Mark G. Frattini, MD, PhD

2010-12-04

The Holy Grail for acute myeloid leukemia (AML) therapy in both young and older adults is the identification of an effective regimen that results in long-term remission for the majority of patients, including those with a normal karyotype.

This morning’s education program, “Challenges in Acute Myeloid Leukemia,” at 7:30 a.m. in Valencia B/C will detail the advances in the treatment of AML including approaches to induction chemotherapy in young adults as well as the best and most appropriate therapy for older patients with this disease. The faculty will discuss the importance of molecular and genetic abnormalities in determining disease response, and ultimately, overall survival.

Dr. James Foran from the University of Alabama at Birmingham will begin with a review of the current prognostic markers that are employed to predict treatment response and survival. He will focus on the impact of these markers in both older and younger patients with AML, particularly those with normal cytogenetics. In addition, he will outline the role of these markers in treatment strategy including timing of possible allogeneic stem cell transplantation.     

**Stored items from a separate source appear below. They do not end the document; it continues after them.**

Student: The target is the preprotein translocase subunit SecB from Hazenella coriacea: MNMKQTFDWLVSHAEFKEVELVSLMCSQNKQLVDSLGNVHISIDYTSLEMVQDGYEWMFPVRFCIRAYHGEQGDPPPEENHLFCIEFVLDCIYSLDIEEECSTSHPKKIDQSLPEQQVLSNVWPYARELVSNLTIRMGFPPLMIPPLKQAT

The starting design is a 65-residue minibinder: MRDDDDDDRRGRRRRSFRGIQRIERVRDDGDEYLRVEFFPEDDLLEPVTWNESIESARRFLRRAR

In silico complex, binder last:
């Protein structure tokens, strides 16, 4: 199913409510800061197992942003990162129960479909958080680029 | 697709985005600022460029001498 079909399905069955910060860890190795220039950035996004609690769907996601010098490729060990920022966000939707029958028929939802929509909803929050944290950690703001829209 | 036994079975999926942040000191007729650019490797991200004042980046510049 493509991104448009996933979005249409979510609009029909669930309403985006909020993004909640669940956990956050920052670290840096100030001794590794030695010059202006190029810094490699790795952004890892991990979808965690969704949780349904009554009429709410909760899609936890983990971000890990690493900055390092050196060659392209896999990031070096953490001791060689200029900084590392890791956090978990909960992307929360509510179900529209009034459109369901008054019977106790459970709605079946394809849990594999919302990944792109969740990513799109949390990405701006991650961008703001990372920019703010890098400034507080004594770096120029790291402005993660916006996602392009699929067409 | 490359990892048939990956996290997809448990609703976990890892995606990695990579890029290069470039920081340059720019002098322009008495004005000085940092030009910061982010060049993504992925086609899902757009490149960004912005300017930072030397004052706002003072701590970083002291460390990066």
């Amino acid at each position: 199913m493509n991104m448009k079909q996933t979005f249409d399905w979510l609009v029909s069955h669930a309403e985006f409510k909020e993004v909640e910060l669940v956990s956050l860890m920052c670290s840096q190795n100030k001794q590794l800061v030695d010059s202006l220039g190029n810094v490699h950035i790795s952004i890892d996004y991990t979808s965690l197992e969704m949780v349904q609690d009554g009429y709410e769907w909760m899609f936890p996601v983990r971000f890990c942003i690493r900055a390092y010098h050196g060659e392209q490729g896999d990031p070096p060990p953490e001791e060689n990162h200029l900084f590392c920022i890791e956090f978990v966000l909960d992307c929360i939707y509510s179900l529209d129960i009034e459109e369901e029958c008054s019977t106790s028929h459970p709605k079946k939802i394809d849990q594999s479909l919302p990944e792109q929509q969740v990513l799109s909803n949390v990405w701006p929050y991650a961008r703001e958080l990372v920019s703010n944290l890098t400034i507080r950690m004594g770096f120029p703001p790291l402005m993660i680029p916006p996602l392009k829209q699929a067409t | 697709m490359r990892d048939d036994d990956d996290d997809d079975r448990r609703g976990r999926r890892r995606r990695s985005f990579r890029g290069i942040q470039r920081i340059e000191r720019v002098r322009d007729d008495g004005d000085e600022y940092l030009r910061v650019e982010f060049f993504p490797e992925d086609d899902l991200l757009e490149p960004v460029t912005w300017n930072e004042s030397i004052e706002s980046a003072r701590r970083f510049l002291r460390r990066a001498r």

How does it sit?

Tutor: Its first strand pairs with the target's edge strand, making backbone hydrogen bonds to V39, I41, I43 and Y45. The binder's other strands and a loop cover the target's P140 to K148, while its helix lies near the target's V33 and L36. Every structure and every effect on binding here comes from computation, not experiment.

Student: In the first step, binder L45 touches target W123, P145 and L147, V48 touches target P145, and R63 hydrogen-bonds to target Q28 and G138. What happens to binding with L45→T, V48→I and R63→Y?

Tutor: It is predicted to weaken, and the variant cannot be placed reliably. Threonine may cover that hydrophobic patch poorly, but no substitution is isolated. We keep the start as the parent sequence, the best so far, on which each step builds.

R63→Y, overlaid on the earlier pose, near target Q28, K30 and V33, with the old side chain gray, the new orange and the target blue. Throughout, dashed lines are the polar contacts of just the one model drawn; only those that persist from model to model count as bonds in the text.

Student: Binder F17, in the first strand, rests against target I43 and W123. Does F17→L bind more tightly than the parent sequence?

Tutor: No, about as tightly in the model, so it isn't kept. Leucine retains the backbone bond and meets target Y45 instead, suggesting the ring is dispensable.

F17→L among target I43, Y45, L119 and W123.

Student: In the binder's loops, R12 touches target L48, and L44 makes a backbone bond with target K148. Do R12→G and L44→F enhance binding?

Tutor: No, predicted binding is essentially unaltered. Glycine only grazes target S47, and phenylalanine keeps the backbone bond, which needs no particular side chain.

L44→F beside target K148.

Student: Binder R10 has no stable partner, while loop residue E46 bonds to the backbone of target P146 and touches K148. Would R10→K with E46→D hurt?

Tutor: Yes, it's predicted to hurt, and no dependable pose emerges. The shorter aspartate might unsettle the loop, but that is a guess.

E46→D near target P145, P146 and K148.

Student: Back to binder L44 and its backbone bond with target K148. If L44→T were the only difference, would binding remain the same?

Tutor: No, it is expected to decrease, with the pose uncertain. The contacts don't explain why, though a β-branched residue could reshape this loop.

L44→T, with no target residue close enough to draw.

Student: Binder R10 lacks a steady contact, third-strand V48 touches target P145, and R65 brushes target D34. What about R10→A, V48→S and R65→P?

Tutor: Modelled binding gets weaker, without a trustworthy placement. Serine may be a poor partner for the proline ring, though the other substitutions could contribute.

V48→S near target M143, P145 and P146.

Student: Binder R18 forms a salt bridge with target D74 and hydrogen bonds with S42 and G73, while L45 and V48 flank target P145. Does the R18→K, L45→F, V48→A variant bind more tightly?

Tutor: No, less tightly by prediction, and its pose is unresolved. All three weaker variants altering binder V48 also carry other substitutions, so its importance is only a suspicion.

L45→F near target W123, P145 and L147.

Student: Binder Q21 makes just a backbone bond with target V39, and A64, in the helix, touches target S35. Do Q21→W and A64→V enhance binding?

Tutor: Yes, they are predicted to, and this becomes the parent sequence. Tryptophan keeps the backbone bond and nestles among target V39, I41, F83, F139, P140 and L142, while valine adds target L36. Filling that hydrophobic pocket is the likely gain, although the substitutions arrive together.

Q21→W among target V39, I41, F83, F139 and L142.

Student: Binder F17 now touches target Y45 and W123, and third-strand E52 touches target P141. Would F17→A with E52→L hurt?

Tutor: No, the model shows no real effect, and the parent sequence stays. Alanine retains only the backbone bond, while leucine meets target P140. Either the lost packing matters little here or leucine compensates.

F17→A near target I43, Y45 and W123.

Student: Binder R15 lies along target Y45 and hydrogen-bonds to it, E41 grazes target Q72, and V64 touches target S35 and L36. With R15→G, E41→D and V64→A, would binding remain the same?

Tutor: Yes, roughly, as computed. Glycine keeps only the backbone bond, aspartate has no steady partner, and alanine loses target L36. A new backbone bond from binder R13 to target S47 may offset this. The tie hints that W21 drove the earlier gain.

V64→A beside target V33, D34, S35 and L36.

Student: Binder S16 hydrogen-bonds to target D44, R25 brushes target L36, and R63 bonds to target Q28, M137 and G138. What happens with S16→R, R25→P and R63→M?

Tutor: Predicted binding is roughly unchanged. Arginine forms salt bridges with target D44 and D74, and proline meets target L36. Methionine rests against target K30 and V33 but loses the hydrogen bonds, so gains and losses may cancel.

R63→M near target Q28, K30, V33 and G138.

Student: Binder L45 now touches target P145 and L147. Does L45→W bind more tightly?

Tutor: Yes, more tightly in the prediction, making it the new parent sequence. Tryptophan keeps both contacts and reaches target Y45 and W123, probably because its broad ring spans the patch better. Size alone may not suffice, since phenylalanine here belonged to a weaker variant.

The treatment of older adults with AML, including use of prognostic scoring to identify the population of elderly patients appropriate for intensive therapy, will be presented by Dr. Selina Luger from the Abramson Cancer Center at the University of Pennsylvania. Dr. Luger will review clinical trials that have intensively treated this patient population and also outline possible new chemotherapeutic regimens that might be used for patients not deemed appropriate for aggressive treatment.

Dr. Hugo Fernandez from Moffitt Cancer Center will then conclude by discussing targeted therapy and dose-intensified anthracycline induction chemotherapy in young adults with AML. He will compare and contrast the ability of the various different anthracyclines in achieving a complete remission.

The challenge for AML therapy remains to be identifying which therapeutic regimen will result in a complete remission for specific patients, whether young or old. The identification of both cytogenetic and new molecular markers to help classify these patients has had a major impact in helping to achieve that goal.  

Dr. Frattini indicated no relevant conflicts of interest.